§ Exercise aim:
When you reach the line that contains "Model: It ranks worse", begin copying exactly and continue through the last line below. Do not copy pictures.

(Stored dataset items)
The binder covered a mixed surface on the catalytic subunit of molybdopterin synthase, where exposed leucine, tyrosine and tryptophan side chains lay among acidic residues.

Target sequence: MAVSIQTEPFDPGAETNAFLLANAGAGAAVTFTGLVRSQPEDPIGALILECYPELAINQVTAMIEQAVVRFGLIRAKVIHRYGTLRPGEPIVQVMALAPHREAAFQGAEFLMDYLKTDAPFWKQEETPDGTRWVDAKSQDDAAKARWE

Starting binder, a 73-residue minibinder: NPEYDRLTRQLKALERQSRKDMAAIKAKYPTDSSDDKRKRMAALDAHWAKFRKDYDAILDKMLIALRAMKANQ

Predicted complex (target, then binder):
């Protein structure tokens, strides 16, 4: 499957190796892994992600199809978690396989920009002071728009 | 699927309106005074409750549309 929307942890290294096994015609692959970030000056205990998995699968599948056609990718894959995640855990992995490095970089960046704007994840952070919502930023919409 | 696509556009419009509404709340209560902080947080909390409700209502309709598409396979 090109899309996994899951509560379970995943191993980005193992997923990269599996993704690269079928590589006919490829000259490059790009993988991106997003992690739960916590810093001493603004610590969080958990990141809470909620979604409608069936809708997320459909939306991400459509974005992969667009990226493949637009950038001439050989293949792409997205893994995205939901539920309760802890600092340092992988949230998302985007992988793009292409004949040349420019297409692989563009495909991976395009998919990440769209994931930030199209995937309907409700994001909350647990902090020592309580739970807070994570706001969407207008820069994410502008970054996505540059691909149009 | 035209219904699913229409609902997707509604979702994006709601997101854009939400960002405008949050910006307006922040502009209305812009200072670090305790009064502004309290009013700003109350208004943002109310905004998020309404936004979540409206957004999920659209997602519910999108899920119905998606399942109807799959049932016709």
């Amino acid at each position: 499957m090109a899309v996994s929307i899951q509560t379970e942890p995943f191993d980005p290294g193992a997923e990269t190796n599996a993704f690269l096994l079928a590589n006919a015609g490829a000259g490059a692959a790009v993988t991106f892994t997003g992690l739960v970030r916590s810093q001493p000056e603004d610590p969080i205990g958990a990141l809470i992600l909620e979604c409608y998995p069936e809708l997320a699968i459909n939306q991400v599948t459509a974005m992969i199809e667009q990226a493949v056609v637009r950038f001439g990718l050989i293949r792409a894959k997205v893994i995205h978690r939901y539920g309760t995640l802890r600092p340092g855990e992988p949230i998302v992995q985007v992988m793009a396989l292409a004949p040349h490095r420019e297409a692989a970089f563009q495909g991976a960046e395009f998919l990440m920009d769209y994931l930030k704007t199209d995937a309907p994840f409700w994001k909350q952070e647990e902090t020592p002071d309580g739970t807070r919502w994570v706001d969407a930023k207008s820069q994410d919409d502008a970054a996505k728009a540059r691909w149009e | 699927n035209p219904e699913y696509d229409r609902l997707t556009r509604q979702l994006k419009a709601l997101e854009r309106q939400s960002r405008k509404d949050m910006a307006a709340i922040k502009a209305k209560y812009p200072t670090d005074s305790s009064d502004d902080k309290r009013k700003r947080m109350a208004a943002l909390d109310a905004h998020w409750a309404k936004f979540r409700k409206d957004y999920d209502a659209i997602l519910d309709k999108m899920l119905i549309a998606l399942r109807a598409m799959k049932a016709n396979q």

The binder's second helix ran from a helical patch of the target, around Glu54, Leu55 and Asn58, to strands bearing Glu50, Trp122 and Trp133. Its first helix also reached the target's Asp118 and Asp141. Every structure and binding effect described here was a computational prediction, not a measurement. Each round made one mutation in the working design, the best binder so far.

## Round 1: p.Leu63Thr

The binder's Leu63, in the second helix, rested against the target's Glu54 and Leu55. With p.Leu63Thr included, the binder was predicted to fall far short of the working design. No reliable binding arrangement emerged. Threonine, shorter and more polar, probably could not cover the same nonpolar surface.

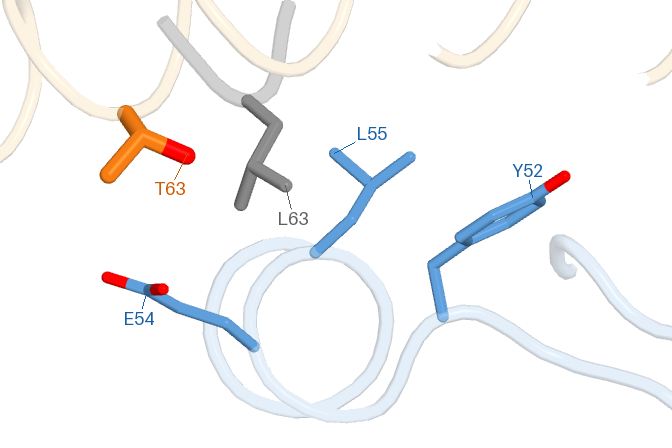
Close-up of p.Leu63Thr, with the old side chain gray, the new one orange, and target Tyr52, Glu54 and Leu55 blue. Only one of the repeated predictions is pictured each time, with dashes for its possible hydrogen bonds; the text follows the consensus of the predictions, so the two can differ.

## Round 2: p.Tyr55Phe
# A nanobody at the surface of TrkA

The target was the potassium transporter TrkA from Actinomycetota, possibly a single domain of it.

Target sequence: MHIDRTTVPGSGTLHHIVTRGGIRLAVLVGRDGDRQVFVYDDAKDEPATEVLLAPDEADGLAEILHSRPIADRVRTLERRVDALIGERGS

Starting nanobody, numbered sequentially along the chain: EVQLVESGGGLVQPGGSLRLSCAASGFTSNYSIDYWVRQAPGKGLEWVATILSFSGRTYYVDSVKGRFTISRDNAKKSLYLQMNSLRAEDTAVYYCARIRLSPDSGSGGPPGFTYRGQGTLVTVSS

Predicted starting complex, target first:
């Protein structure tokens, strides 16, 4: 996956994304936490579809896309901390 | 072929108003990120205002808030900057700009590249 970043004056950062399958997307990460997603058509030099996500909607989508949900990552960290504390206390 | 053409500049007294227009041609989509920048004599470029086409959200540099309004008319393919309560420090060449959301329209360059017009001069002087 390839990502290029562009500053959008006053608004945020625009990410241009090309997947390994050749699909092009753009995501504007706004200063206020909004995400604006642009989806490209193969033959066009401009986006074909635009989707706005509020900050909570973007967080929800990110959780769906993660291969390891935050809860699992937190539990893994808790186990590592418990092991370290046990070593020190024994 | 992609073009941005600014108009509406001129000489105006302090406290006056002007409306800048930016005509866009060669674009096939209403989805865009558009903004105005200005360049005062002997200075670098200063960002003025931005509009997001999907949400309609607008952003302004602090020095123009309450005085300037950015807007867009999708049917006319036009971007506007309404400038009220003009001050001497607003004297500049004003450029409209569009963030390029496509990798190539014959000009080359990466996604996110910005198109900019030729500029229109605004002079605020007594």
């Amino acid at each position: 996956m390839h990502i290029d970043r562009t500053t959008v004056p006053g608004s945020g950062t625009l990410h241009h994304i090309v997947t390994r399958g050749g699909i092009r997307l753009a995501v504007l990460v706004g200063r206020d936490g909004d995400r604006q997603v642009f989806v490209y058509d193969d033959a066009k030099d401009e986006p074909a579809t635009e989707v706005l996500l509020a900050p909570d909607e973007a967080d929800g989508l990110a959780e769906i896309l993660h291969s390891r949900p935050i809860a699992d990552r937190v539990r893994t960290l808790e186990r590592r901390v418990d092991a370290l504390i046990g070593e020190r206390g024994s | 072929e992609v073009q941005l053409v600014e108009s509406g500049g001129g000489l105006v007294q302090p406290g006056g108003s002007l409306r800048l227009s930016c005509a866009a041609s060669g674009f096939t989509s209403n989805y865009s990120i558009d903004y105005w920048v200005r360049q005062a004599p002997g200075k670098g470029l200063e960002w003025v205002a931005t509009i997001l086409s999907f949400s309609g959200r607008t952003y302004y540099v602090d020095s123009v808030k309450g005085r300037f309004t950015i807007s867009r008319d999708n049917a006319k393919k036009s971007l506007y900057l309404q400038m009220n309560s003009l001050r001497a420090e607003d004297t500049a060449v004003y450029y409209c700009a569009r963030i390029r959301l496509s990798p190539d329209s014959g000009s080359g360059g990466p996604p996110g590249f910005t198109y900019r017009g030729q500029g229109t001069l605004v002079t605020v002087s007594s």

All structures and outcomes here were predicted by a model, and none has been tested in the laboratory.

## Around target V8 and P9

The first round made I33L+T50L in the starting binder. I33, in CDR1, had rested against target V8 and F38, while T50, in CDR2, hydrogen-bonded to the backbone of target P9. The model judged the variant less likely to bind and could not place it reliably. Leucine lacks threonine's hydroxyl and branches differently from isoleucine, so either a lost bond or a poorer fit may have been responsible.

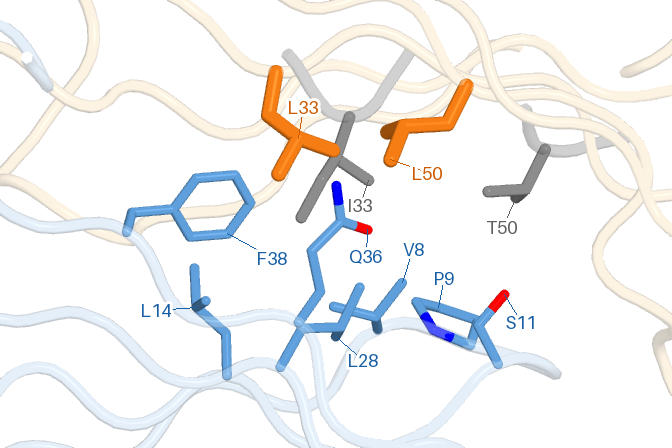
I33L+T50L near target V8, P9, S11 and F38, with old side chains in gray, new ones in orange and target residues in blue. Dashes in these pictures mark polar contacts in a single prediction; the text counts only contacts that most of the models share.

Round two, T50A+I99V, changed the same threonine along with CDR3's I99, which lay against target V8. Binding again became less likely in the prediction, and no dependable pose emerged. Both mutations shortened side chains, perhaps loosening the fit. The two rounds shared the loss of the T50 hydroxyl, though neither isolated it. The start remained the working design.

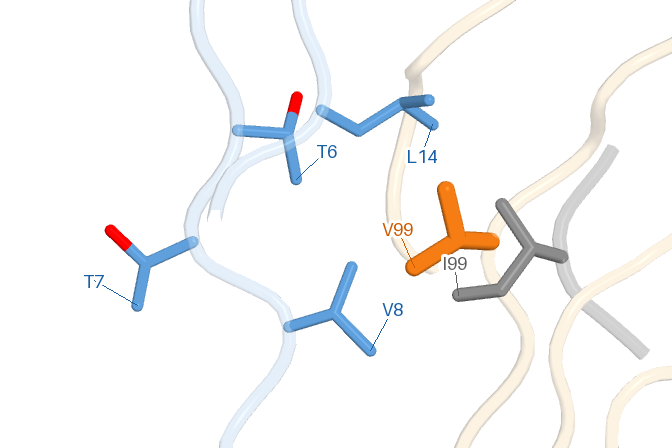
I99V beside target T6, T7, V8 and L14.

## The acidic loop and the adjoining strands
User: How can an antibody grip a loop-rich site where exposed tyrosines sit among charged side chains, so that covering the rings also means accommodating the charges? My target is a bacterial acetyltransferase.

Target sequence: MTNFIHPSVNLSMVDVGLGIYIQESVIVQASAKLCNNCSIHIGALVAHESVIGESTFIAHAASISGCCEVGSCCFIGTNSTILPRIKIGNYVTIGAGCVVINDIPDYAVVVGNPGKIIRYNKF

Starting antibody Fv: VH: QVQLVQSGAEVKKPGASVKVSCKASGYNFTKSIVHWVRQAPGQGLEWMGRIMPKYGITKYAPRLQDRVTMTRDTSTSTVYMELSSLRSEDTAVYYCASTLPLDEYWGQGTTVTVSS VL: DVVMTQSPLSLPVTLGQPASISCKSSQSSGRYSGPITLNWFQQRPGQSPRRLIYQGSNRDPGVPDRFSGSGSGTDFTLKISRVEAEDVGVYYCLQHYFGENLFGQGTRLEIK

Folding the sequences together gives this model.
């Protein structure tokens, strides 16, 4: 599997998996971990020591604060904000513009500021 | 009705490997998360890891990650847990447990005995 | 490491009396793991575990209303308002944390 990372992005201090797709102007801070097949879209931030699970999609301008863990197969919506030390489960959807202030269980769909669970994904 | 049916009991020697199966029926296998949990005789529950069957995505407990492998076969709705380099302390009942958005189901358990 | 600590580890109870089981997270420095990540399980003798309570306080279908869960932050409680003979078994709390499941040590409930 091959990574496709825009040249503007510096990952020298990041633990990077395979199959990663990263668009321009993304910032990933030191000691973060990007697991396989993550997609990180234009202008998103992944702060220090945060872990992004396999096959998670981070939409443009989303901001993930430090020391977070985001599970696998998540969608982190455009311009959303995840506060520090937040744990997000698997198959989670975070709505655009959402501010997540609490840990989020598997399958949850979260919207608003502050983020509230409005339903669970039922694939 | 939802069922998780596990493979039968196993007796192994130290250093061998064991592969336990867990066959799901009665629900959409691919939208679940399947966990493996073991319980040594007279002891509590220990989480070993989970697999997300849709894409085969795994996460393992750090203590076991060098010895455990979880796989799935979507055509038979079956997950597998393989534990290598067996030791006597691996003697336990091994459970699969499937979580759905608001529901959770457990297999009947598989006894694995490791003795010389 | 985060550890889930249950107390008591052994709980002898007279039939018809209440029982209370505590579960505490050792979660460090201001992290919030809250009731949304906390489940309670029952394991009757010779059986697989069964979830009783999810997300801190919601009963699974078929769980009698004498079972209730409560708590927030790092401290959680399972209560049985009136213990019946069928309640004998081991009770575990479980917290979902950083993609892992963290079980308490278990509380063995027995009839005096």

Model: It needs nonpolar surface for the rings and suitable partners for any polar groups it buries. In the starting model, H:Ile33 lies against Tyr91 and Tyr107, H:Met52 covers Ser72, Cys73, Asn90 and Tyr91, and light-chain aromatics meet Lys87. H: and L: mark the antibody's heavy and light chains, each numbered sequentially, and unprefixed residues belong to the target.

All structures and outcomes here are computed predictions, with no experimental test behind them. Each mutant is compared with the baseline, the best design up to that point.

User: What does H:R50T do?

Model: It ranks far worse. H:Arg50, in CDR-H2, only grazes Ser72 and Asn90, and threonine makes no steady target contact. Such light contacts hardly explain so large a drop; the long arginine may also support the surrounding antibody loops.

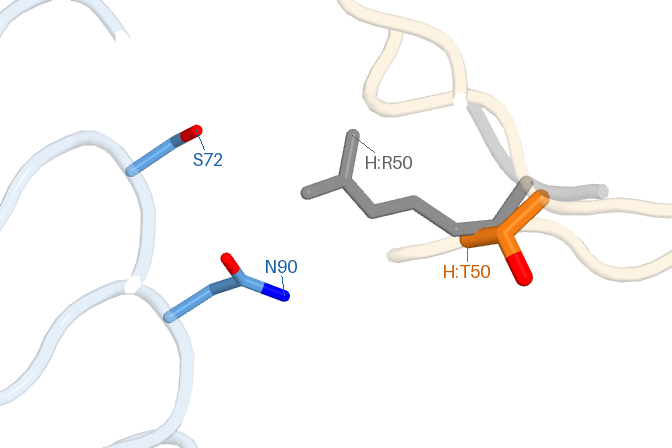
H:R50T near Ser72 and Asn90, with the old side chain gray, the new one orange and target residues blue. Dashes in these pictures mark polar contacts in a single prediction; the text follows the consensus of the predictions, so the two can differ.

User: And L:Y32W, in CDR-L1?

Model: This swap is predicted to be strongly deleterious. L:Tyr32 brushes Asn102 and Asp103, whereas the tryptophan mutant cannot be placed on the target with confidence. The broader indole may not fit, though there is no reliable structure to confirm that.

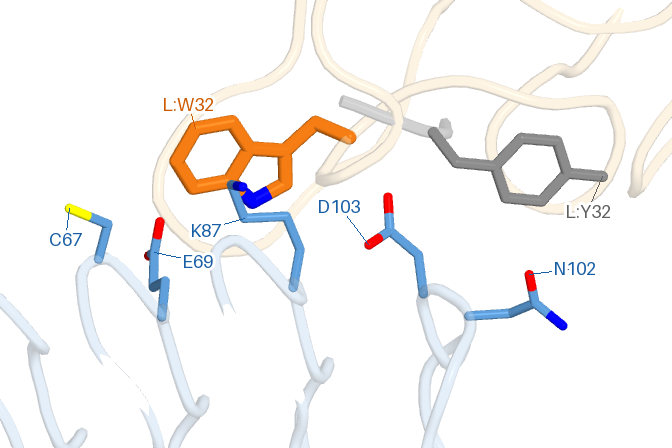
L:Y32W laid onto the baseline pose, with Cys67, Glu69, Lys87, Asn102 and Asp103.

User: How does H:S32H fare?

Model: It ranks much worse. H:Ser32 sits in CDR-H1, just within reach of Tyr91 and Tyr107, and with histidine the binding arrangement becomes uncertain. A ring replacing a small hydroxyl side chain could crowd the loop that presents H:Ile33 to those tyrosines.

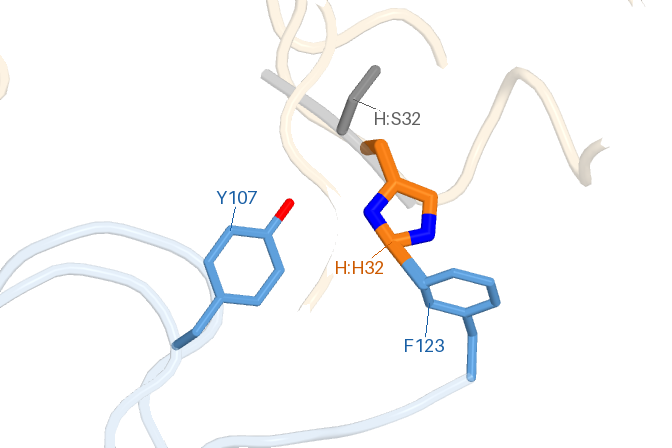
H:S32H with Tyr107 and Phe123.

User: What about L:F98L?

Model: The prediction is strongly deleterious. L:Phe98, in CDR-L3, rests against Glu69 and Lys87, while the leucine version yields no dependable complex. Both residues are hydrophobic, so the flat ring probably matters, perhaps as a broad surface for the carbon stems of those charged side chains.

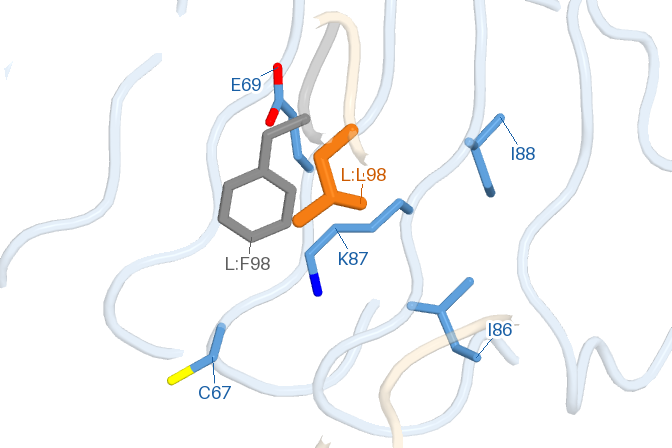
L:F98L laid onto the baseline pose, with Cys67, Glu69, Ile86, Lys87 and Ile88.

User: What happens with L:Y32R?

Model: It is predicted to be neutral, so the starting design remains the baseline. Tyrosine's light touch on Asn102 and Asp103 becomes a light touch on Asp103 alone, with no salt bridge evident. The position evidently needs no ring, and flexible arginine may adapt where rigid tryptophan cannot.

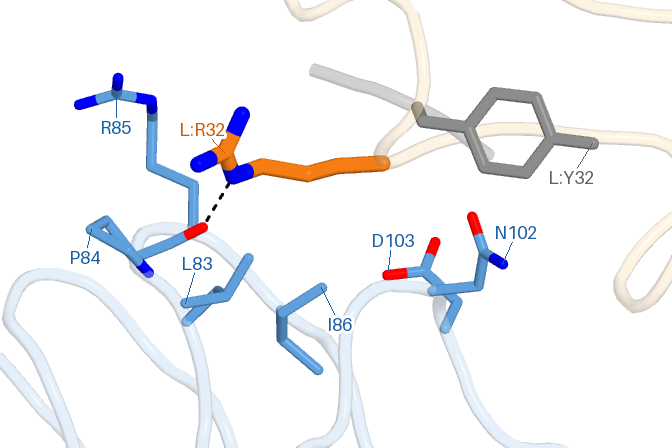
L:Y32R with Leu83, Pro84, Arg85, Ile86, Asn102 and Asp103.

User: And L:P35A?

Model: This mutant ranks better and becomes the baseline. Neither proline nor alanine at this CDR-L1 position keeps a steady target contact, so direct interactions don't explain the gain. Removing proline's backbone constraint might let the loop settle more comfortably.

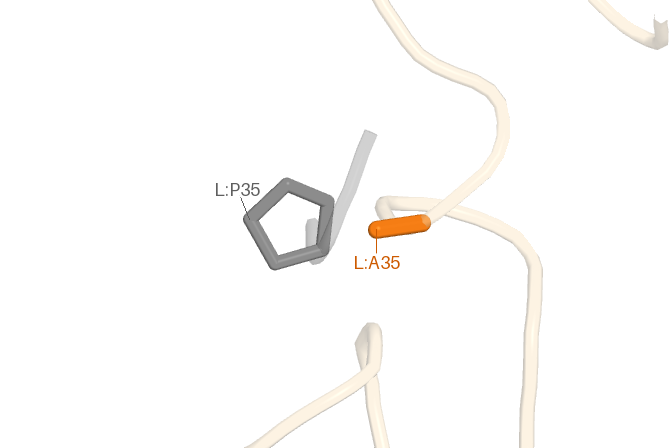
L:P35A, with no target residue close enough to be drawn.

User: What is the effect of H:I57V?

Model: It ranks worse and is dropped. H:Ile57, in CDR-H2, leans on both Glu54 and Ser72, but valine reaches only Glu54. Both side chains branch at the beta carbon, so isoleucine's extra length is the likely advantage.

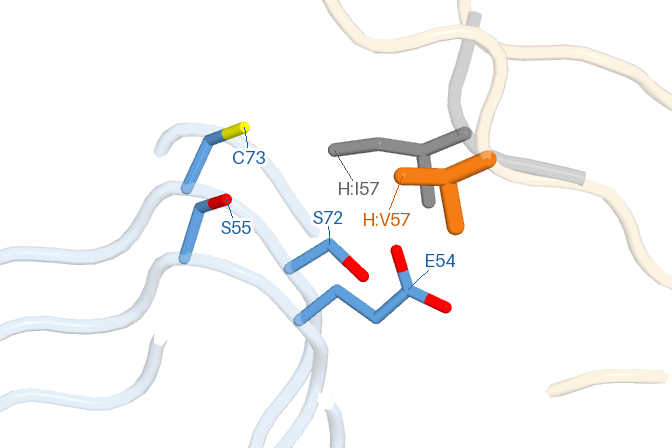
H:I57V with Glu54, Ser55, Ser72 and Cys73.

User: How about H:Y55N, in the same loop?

§ Task output:
Model: It ranks worse and is dropped. H:Ile57, in CDR-H2, leans on both Glu54 and Ser72, but valine reaches only Glu54. Both side chains branch at the beta carbon, so isoleucine's extra length is the likely advantage.

H:I57V with Glu54, Ser55, Ser72 and Cys73.

User: How about H:Y55N, in the same loop?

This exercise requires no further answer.